*** Opening Data excerpts ***

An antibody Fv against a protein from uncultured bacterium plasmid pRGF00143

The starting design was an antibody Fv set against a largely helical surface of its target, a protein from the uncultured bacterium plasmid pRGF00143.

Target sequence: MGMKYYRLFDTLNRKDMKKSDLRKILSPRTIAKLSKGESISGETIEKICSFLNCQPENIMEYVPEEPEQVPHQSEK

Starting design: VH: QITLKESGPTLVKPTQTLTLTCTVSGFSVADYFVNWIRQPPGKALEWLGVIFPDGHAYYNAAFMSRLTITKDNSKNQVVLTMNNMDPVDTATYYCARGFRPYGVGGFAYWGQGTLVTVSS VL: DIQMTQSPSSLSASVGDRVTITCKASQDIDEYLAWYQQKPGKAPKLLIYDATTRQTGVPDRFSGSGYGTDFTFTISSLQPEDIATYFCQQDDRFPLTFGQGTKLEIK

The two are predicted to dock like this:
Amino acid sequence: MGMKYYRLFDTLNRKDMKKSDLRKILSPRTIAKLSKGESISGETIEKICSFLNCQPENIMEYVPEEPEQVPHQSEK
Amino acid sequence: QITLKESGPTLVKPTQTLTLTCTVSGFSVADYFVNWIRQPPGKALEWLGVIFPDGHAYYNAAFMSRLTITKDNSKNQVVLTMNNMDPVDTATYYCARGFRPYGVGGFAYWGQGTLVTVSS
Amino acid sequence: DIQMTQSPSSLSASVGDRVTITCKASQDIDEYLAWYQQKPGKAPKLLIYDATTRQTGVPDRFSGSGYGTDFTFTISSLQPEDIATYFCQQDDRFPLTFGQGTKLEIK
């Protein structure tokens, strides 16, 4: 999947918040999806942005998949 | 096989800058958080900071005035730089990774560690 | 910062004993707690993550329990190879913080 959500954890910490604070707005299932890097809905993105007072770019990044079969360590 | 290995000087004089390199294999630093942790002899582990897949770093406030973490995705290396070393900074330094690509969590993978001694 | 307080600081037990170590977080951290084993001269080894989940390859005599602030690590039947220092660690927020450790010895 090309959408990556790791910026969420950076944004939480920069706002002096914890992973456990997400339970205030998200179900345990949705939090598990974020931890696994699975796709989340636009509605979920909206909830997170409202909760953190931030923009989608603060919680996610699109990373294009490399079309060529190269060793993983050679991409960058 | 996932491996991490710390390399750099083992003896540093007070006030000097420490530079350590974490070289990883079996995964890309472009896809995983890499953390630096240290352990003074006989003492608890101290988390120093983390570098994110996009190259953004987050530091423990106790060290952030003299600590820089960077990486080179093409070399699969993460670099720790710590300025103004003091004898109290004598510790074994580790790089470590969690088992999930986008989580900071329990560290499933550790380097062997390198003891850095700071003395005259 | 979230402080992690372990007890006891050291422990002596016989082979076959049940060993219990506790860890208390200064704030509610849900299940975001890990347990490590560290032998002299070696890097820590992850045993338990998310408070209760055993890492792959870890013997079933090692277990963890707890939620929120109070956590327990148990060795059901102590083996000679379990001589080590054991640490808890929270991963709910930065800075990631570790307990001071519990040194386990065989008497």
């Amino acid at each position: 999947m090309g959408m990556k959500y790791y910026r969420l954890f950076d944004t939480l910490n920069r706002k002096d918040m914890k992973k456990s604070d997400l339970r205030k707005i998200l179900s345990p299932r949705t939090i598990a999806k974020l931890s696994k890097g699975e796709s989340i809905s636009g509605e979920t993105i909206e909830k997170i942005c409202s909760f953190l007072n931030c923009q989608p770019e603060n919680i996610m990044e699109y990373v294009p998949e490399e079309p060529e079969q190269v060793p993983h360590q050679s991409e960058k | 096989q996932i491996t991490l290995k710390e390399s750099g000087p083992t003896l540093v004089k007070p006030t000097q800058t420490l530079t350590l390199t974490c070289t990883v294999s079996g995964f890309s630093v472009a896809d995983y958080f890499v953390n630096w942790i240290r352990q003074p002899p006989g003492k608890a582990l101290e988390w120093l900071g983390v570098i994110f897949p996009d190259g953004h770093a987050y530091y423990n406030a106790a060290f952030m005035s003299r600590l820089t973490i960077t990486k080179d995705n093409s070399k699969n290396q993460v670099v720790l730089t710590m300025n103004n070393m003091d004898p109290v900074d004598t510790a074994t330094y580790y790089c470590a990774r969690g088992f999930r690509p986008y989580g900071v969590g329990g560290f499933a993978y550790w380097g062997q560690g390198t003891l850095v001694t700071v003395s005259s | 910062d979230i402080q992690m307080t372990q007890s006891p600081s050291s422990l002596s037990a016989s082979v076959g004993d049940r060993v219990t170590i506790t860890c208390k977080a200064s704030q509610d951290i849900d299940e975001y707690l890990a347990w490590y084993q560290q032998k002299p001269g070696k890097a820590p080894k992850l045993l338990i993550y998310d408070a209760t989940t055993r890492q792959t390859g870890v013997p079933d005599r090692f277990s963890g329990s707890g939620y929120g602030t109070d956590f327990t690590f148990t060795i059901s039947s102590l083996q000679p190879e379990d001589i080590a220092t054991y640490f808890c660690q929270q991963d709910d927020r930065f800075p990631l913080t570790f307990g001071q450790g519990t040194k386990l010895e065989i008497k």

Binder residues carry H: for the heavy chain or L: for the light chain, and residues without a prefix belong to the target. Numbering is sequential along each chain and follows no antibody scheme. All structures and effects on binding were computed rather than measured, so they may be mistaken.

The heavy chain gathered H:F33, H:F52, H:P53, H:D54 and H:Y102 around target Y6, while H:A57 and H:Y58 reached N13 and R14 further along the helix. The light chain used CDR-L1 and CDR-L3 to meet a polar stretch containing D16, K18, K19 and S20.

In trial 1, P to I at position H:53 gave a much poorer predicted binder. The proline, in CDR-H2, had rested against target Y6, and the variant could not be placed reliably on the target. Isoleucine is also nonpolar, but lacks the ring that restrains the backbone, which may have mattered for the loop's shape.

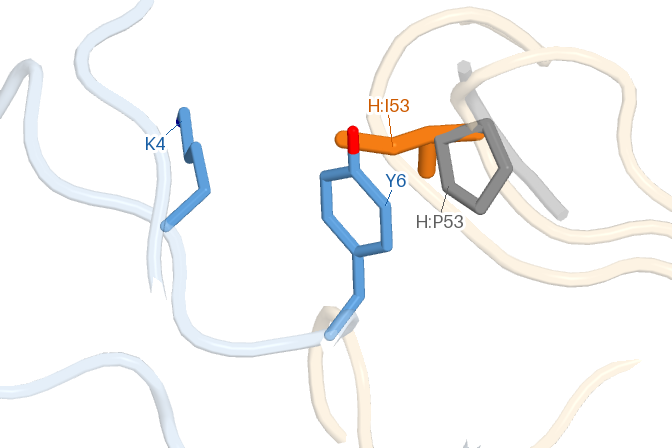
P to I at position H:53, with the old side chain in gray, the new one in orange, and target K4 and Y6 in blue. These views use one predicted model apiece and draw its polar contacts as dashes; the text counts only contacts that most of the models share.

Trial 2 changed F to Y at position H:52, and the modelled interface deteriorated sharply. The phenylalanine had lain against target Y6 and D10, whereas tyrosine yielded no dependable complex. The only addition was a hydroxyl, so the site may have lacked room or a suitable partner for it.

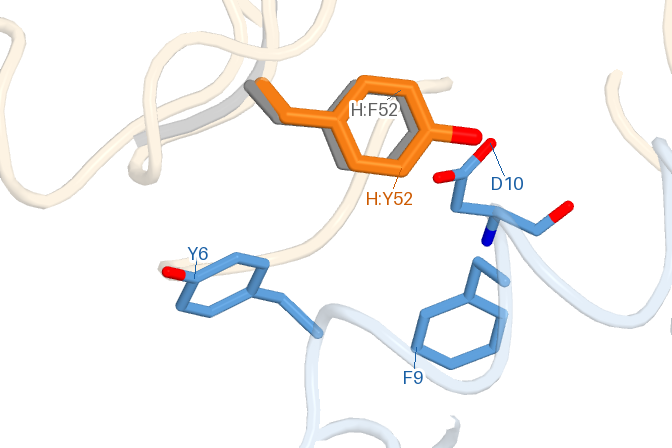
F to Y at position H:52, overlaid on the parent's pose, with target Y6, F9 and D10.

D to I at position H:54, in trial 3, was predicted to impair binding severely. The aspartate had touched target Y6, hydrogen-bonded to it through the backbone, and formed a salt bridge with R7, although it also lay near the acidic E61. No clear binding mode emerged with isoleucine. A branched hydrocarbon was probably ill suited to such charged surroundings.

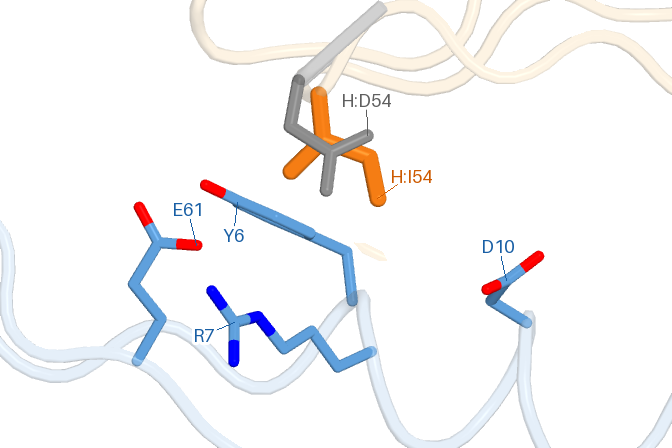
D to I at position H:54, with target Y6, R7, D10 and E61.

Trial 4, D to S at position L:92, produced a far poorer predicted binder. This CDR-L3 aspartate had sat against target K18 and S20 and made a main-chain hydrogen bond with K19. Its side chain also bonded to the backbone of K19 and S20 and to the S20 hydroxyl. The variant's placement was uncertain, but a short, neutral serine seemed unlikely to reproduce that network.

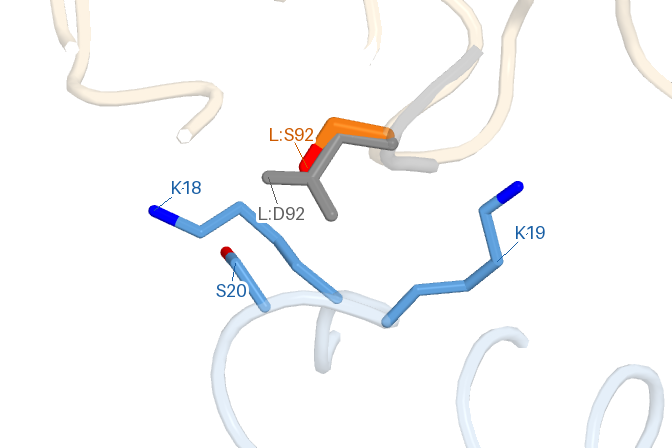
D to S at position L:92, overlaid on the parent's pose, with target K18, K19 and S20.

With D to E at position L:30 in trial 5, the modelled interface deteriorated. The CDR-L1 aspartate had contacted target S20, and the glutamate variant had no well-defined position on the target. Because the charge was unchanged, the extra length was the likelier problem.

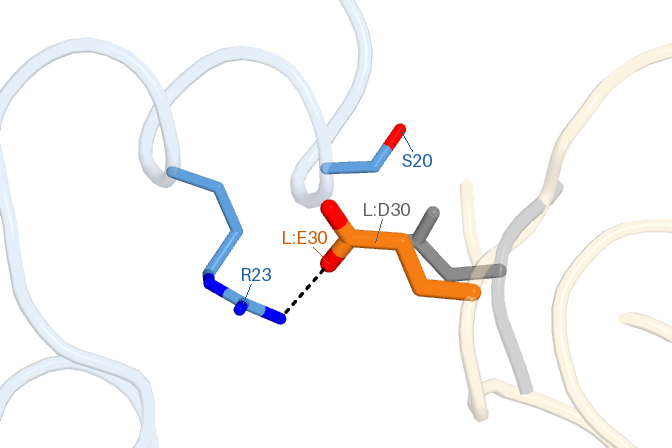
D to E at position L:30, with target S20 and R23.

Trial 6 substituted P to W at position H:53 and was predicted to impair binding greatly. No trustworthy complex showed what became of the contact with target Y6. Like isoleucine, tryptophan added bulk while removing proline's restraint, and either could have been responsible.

*** Closing Data excerpts ***

Task goal
A bare number is the whole answer: state how many lines in the data above contain "plasmid".

Task output
2